Gather all lines in the data that hold the string "overlaid".

== MATERIAL SUPPLIED ==
────────────────────

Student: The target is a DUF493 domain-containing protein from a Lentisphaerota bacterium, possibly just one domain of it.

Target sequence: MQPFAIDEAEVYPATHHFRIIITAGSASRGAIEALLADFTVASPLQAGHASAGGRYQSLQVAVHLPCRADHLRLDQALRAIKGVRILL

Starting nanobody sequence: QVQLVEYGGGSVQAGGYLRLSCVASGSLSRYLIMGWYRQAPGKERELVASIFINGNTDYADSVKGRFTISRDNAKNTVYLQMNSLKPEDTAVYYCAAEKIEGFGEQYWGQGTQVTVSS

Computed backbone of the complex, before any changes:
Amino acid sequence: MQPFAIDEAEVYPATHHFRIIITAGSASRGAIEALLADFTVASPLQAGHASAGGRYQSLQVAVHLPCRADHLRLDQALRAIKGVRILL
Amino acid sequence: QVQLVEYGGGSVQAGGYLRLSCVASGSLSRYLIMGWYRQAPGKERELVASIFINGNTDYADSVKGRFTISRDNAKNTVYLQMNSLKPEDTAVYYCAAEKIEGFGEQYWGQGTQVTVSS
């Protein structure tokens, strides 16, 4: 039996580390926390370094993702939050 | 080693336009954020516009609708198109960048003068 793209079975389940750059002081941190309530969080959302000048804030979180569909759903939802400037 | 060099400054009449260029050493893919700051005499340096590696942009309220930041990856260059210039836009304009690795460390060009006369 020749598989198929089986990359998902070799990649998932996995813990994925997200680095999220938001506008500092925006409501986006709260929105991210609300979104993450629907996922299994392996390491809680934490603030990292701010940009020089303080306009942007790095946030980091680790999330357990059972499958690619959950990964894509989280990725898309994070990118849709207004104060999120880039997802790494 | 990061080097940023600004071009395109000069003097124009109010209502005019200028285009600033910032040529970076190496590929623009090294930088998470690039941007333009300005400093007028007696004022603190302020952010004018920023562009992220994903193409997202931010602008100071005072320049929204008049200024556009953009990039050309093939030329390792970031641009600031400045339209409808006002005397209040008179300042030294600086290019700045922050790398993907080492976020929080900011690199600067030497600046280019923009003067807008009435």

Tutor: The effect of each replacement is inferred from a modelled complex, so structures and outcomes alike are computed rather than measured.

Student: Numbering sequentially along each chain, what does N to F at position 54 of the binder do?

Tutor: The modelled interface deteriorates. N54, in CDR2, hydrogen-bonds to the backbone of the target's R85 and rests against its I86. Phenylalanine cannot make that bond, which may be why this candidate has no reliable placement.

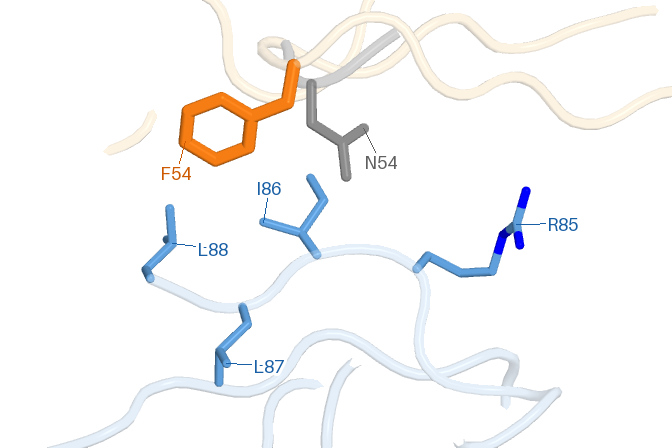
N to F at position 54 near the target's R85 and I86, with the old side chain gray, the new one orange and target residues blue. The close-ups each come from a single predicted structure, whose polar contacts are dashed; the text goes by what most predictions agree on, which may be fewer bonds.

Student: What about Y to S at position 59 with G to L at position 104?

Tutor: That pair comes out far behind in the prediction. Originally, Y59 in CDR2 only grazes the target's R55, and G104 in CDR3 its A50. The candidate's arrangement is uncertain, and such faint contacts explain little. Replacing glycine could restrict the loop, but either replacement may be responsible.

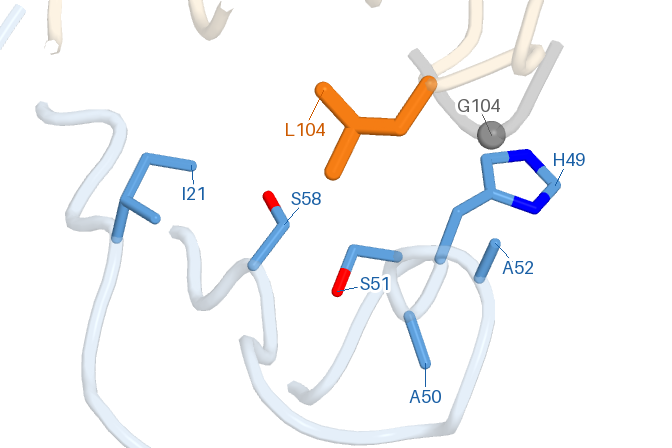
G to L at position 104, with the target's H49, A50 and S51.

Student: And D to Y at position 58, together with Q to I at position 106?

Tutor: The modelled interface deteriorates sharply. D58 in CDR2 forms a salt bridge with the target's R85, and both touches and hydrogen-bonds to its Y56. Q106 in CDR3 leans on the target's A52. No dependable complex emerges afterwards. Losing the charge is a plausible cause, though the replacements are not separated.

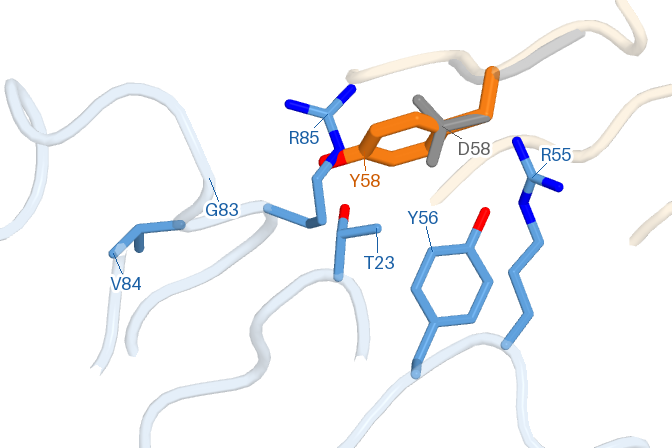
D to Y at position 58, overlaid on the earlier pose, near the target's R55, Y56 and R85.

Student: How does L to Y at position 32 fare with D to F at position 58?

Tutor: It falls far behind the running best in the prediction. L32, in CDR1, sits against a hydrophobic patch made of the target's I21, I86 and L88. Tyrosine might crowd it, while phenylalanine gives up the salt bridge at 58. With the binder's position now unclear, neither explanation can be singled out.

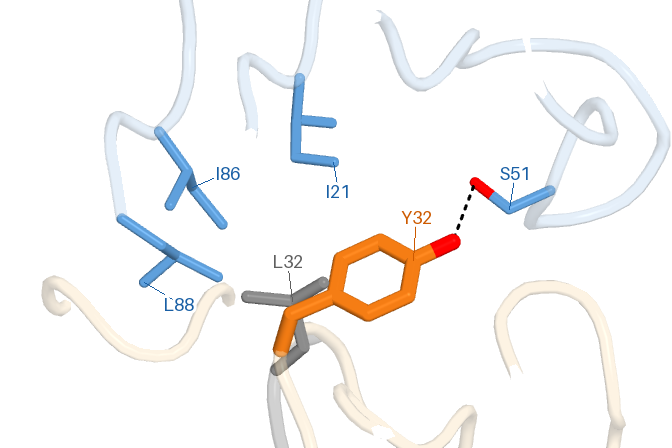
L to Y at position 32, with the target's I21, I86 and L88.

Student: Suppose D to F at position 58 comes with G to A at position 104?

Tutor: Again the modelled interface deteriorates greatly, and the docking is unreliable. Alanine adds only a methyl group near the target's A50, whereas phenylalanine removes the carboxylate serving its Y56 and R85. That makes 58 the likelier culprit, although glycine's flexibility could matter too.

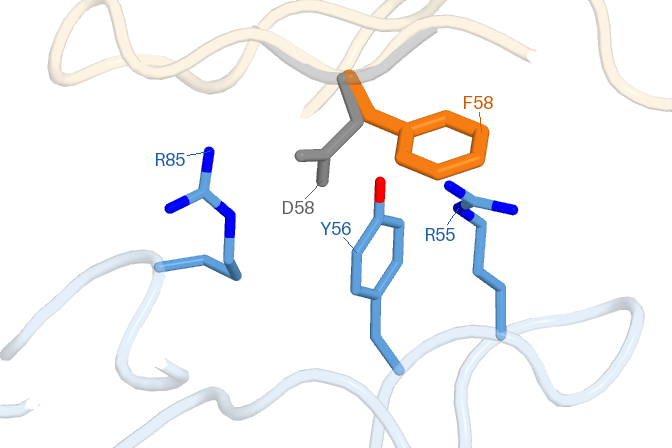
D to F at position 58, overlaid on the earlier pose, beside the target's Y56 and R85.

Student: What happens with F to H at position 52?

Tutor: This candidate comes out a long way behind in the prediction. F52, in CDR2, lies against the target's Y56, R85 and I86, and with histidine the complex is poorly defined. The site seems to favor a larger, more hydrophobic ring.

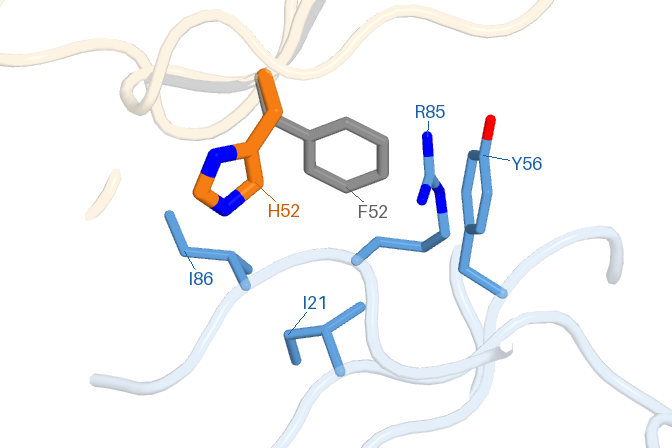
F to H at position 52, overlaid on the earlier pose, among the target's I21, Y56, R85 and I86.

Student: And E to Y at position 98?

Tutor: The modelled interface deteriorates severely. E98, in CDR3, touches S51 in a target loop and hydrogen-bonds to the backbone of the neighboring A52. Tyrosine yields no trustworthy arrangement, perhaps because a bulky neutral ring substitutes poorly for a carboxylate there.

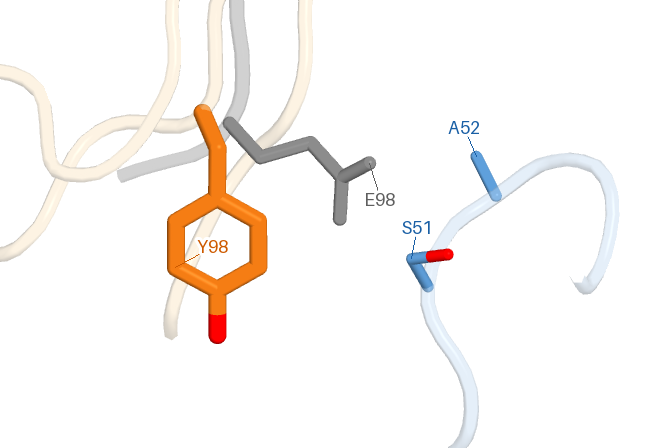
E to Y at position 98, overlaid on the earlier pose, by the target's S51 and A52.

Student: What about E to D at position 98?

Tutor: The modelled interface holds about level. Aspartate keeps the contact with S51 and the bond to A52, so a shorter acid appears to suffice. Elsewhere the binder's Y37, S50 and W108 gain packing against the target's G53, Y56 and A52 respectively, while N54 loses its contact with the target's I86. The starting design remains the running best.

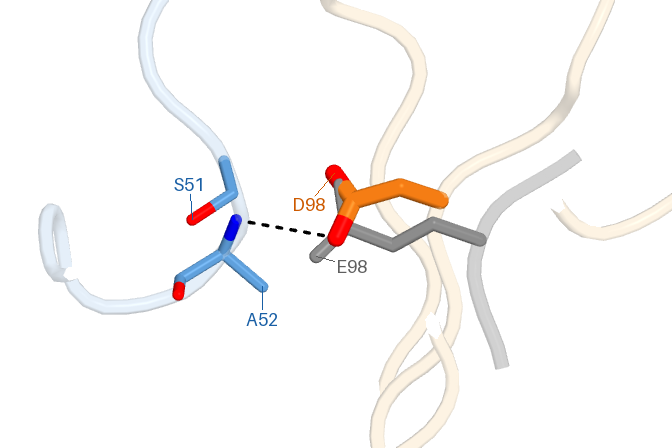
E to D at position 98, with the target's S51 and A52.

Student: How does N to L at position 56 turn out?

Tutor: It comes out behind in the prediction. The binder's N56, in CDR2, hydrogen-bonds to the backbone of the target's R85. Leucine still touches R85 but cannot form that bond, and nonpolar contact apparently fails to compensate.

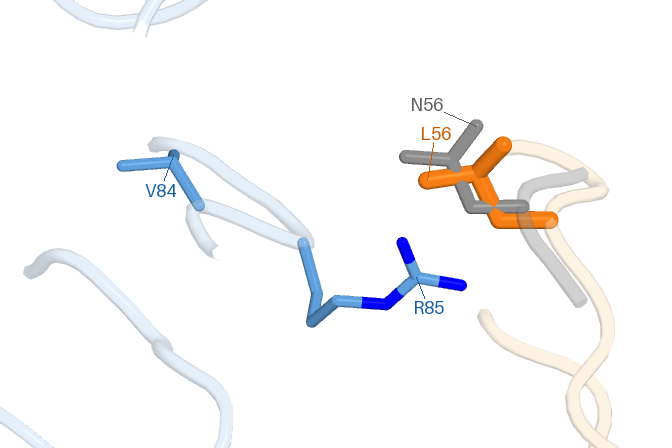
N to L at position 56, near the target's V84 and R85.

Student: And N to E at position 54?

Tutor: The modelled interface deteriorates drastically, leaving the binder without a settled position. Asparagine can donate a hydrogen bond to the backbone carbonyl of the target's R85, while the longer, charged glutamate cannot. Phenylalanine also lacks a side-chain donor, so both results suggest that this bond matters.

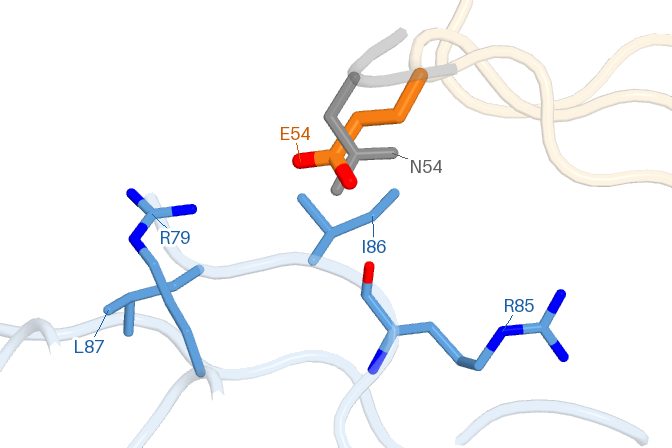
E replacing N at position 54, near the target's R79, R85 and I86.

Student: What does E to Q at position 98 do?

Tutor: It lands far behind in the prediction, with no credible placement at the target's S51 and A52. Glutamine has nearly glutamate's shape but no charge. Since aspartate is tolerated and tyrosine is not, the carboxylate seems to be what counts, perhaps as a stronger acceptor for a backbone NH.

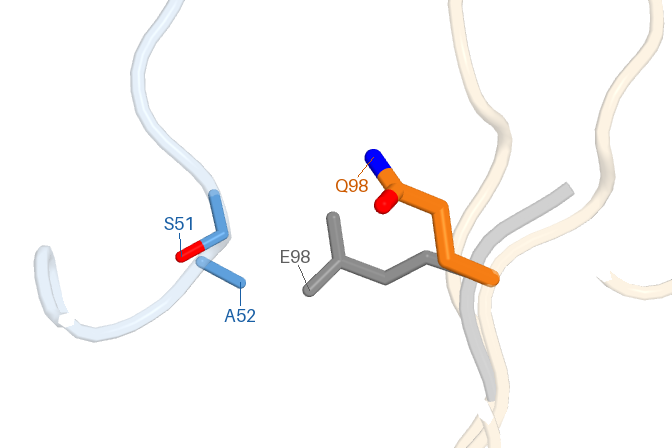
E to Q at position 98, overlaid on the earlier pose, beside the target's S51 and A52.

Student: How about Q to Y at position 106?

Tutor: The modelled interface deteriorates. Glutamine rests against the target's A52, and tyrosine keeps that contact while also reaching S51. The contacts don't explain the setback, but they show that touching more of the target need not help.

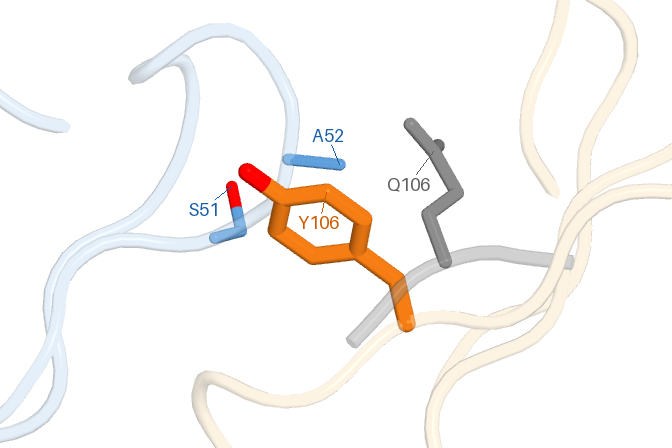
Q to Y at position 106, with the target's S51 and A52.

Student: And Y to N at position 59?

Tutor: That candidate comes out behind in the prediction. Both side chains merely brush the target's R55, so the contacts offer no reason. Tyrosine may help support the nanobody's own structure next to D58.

────────────────────

== COMPLETED EXERCISE ==
D to Y at position 58, overlaid on the earlier pose, near the target's R55, Y56 and R85.
D to F at position 58, overlaid on the earlier pose, beside the target's Y56 and R85.
F to H at position 52, overlaid on the earlier pose, among the target's I21, Y56, R85 and I86.
E to Y at position 98, overlaid on the earlier pose, by the target's S51 and A52.
E to Q at position 98, overlaid on the earlier pose, beside the target's S51 and A52.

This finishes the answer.